[Collected data entries]

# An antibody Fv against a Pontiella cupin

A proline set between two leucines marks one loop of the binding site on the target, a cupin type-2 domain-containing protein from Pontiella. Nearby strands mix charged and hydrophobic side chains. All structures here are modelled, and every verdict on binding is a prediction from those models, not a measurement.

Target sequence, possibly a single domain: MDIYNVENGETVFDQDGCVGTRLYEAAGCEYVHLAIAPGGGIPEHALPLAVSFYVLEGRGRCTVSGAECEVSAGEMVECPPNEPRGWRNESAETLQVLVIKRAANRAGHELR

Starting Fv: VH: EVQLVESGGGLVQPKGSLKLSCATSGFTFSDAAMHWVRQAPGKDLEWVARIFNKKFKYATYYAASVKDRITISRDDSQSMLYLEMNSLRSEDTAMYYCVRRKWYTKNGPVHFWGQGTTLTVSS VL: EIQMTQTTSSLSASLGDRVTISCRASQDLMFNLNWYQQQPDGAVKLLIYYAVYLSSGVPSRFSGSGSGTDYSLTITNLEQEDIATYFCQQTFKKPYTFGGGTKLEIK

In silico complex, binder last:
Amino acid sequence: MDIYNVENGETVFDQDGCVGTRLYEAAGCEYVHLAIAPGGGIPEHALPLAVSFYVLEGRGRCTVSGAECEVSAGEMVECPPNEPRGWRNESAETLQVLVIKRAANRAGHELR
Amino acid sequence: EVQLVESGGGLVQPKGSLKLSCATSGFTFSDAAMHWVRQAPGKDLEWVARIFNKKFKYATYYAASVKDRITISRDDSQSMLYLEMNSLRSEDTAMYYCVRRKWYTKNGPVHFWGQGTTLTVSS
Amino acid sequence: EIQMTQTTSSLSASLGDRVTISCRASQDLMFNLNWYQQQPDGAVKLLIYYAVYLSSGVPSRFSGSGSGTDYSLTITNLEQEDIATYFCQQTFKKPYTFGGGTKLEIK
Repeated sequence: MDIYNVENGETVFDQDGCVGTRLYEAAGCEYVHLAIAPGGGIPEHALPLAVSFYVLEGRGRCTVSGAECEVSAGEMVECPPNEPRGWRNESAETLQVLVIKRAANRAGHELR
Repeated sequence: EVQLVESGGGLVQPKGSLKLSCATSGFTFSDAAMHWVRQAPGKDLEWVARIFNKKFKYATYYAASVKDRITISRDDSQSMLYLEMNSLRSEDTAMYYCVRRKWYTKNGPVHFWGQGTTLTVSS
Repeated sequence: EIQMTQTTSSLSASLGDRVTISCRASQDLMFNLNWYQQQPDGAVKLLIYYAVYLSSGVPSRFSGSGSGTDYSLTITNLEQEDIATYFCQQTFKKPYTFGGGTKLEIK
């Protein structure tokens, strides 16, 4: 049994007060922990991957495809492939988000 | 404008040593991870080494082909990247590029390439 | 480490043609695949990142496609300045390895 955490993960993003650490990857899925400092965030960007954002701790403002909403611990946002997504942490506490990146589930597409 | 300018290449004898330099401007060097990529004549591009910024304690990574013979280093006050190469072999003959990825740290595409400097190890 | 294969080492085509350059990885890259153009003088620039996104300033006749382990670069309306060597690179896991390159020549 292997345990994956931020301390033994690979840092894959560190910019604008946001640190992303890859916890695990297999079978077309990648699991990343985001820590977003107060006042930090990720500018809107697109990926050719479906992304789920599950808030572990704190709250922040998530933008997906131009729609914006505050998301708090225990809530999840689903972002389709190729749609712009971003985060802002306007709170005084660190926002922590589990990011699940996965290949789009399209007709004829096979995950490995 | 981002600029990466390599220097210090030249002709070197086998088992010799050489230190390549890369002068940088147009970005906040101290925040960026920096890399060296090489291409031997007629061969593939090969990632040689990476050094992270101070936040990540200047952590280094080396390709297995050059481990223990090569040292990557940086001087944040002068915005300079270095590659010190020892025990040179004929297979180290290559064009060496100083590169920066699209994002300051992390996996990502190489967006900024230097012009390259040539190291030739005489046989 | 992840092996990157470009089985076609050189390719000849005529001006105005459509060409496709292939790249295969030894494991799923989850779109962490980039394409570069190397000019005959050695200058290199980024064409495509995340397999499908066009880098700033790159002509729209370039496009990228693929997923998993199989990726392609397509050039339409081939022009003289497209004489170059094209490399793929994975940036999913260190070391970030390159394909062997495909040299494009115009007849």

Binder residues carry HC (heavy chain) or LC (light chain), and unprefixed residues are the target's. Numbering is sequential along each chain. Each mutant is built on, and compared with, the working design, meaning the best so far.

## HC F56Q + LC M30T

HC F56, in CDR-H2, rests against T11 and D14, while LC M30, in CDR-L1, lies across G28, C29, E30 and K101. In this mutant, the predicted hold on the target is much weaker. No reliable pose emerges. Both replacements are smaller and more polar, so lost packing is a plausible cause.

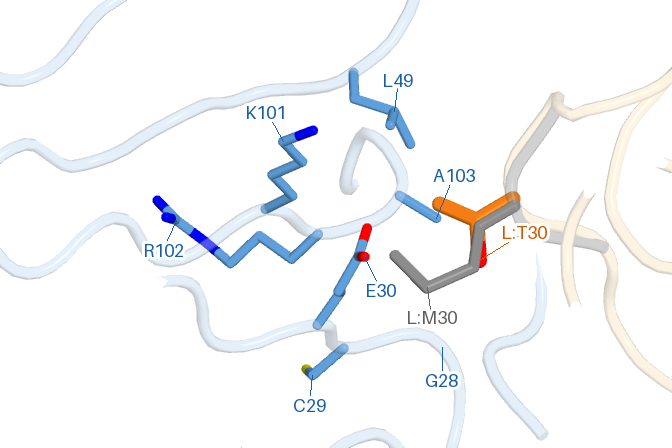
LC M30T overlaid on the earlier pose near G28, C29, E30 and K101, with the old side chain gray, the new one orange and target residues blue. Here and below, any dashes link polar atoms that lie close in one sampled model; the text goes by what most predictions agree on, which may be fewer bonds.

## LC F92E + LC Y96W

_Work item_
On how many lines above does the word "MDIYNVENGETVFDQDGCVGTRLYEAAGCEYVHLAIAPGGGIPEHALPLAVSFYVLEGRGRCTVSGAECEVSAGEMVECPPNEPRGWRNESAETLQVLVIKRAANRAGHELR" appear? Answer with that figure only.

_Result_
3